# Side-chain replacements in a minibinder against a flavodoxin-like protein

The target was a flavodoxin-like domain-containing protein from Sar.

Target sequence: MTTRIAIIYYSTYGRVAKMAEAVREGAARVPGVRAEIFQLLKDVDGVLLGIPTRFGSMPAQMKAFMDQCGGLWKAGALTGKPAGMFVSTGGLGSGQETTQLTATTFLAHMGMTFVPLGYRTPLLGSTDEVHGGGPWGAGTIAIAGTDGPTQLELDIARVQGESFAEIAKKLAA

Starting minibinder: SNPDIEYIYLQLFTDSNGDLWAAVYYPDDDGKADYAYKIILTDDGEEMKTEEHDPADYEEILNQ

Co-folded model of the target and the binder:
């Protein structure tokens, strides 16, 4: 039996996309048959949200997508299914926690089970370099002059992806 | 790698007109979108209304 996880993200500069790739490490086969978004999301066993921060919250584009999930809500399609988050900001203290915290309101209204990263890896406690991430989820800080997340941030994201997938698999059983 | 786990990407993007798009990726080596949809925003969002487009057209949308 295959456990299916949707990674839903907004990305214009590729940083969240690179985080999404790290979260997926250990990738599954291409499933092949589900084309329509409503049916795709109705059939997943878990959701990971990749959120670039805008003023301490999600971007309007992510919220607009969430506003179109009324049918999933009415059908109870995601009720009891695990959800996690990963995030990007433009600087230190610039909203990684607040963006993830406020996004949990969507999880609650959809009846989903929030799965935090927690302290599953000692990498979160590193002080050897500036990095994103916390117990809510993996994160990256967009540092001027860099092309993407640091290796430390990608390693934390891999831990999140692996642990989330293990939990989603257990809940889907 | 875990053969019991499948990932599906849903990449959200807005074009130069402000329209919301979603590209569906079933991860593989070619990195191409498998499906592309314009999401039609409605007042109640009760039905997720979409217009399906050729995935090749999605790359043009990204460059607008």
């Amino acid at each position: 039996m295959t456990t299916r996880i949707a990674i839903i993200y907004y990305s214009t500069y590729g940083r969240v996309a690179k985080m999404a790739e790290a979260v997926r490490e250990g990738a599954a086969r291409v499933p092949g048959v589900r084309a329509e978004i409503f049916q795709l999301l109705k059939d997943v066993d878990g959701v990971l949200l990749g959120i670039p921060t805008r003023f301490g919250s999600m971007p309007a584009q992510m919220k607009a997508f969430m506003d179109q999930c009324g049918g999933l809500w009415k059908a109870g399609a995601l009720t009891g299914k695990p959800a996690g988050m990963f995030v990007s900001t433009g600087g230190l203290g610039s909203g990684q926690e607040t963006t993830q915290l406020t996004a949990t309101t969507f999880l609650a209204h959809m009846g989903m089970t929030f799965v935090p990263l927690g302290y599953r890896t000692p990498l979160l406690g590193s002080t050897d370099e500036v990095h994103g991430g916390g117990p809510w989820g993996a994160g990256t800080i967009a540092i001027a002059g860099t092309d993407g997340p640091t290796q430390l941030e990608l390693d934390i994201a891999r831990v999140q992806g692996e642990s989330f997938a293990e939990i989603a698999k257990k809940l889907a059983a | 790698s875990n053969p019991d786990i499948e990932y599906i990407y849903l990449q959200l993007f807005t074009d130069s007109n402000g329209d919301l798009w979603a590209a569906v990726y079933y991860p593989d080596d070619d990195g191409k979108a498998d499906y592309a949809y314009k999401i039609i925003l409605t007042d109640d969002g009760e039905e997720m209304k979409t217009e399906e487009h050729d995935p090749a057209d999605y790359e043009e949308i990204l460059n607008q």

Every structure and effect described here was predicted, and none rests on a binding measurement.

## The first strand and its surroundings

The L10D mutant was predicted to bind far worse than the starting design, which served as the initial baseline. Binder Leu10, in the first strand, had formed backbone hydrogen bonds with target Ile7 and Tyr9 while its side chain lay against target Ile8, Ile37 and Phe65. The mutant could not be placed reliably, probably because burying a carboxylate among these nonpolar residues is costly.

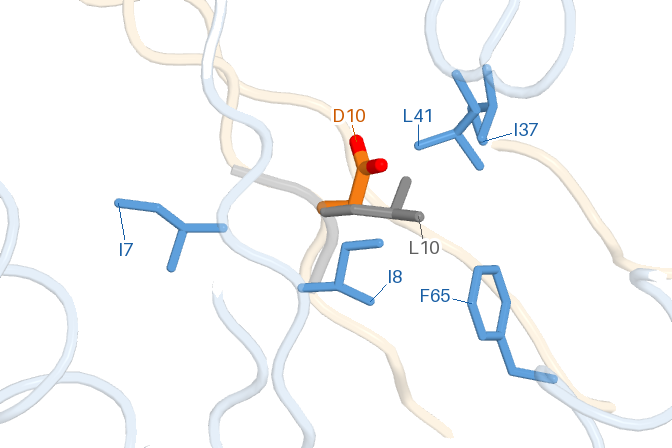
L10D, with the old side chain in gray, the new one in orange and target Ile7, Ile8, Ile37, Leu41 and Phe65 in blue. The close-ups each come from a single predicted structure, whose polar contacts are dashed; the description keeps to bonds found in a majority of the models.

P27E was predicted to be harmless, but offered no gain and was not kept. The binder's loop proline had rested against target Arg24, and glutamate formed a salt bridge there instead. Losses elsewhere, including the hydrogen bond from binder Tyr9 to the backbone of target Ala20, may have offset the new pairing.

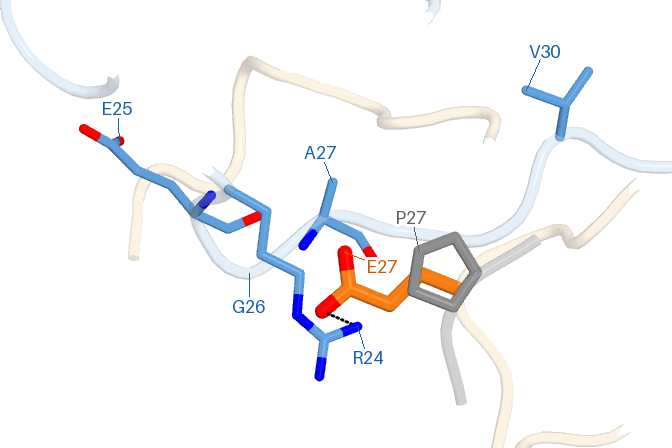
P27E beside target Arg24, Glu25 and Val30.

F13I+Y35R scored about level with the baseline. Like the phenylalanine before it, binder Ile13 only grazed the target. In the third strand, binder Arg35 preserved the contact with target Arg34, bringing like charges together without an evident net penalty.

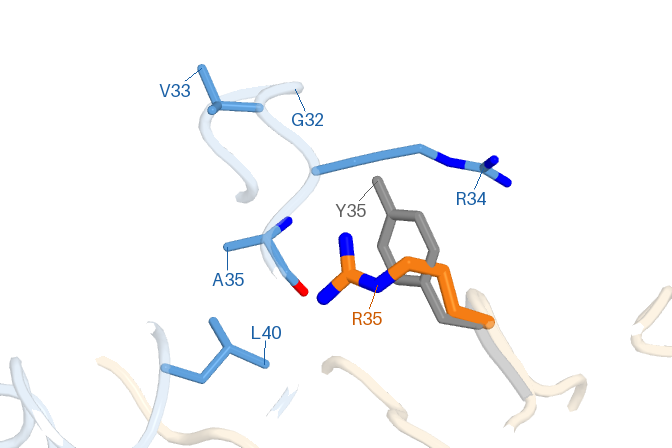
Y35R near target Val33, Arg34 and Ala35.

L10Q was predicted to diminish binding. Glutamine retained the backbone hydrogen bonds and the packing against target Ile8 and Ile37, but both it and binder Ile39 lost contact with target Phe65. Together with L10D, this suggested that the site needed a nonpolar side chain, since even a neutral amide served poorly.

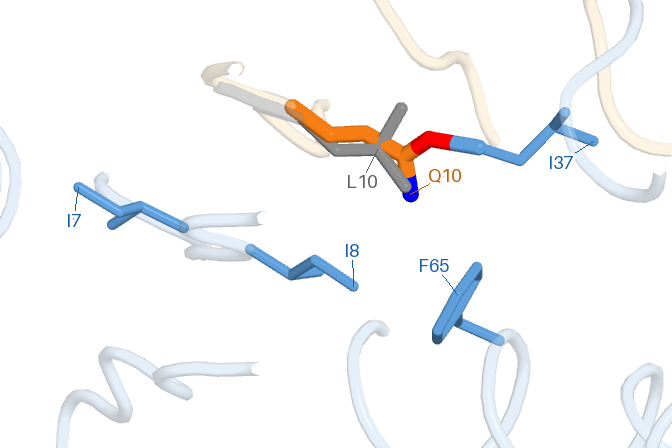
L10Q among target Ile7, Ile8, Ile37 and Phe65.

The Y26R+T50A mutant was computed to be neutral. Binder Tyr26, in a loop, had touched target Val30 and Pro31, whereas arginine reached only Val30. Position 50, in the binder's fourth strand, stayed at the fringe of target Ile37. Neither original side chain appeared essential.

▸ TASK
Every line of the material must be returned verbatim, and pictures must be left behind.

▸ RESPONSE AREA
# Side-chain replacements in a minibinder against a flavodoxin-like protein

The target was a flavodoxin-like domain-containing protein from Sar.

Target sequence: MTTRIAIIYYSTYGRVAKMAEAVREGAARVPGVRAEIFQLLKDVDGVLLGIPTRFGSMPAQMKAFMDQCGGLWKAGALTGKPAGMFVSTGGLGSGQETTQLTATTFLAHMGMTFVPLGYRTPLLGSTDEVHGGGPWGAGTIAIAGTDGPTQLELDIARVQGESFAEIAKKLAA

Starting minibinder: SNPDIEYIYLQLFTDSNGDLWAAVYYPDDDGKADYAYKIILTDDGEEMKTEEHDPADYEEILNQ

Co-folded model of the target and the binder:
């Protein structure tokens, strides 16, 4: 039996996309048959949200997508299914926690089970370099002059992806 | 790698007109979108209304 996880993200500069790739490490086969978004999301066993921060919250584009999930809500399609988050900001203290915290309101209204990263890896406690991430989820800080997340941030994201997938698999059983 | 786990990407993007798009990726080596949809925003969002487009057209949308 295959456990299916949707990674839903907004990305214009590729940083969240690179985080999404790290979260997926250990990738599954291409499933092949589900084309329509409503049916795709109705059939997943878990959701990971990749959120670039805008003023301490999600971007309007992510919220607009969430506003179109009324049918999933009415059908109870995601009720009891695990959800996690990963995030990007433009600087230190610039909203990684607040963006993830406020996004949990969507999880609650959809009846989903929030799965935090927690302290599953000692990498979160590193002080050897500036990095994103916390117990809510993996994160990256967009540092001027860099092309993407640091290796430390990608390693934390891999831990999140692996642990989330293990939990989603257990809940889907 | 875990053969019991499948990932599906849903990449959200807005074009130069402000329209919301979603590209569906079933991860593989070619990195191409498998499906592309314009999401039609409605007042109640009760039905997720979409217009399906050729995935090749999605790359043009990204460059607008």
């Amino acid at each position: 039996m295959t456990t299916r996880i949707a990674i839903i993200y907004y990305s214009t500069y590729g940083r969240v996309a690179k985080m999404a790739e790290a979260v997926r490490e250990g990738a599954a086969r291409v499933p092949g048959v589900r084309a329509e978004i409503f049916q795709l999301l109705k059939d997943v066993d878990g959701v990971l949200l990749g959120i670039p921060t805008r003023f301490g919250s999600m971007p309007a584009q992510m919220k607009a997508f969430m506003d179109q999930c009324g049918g999933l809500w009415k059908a109870g399609a995601l009720t009891g299914k695990p959800a996690g988050m990963f995030v990007s900001t433009g600087g230190l203290g610039s909203g990684q926690e607040t963006t993830q915290l406020t996004a949990t309101t969507f999880l609650a209204h959809m009846g989903m089970t929030f799965v935090p990263l927690g302290y599953r890896t000692p990498l979160l406690g590193s002080t050897d370099e500036v990095h994103g991430g916390g117990p809510w989820g993996a994160g990256t800080i967009a540092i001027a002059g860099t092309d993407g997340p640091t290796q430390l941030e990608l390693d934390i994201a891999r831990v999140q992806g692996e642990s989330f997938a293990e939990i989603a698999k257990k809940l889907a059983a | 790698s875990n053969p019991d786990i499948e990932y599906i990407y849903l990449q959200l993007f807005t074009d130069s007109n402000g329209d919301l798009w979603a590209a569906v990726y079933y991860p593989d080596d070619d990195g191409k979108a498998d499906y592309a949809y314009k999401i039609i925003l409605t007042d109640d969002g009760e039905e997720m209304k979409t217009e399906e487009h050729d995935p090749a057209d999605y790359e043009e949308i990204l460059n607008q």

Every structure and effect described here was predicted, and none rests on a binding measurement.

## The first strand and its surroundings

The L10D mutant was predicted to bind far worse than the starting design, which served as the initial baseline. Binder Leu10, in the first strand, had formed backbone hydrogen bonds with target Ile7 and Tyr9 while its side chain lay against target Ile8, Ile37 and Phe65. The mutant could not be placed reliably, probably because burying a carboxylate among these nonpolar residues is costly.

L10D, with the old side chain in gray, the new one in orange and target Ile7, Ile8, Ile37, Leu41 and Phe65 in blue. The close-ups each come from a single predicted structure, whose polar contacts are dashed; the description keeps to bonds found in a majority of the models.

P27E was predicted to be harmless, but offered no gain and was not kept. The binder's loop proline had rested against target Arg24, and glutamate formed a salt bridge there instead. Losses elsewhere, including the hydrogen bond from binder Tyr9 to the backbone of target Ala20, may have offset the new pairing.

P27E beside target Arg24, Glu25 and Val30.

F13I+Y35R scored about level with the baseline. Like the phenylalanine before it, binder Ile13 only grazed the target. In the third strand, binder Arg35 preserved the contact with target Arg34, bringing like charges together without an evident net penalty.

Y35R near target Val33, Arg34 and Ala35.

L10Q was predicted to diminish binding. Glutamine retained the backbone hydrogen bonds and the packing against target Ile8 and Ile37, but both it and binder Ile39 lost contact with target Phe65. Together with L10D, this suggested that the site needed a nonpolar side chain, since even a neutral amide served poorly.

L10Q among target Ile7, Ile8, Ile37 and Phe65.

The Y26R+T50A mutant was computed to be neutral. Binder Tyr26, in a loop, had touched target Val30 and Pro31, whereas arginine reached only Val30. Position 50, in the binder's fourth strand, stayed at the fringe of target Ile37. Neither original side chain appeared essential.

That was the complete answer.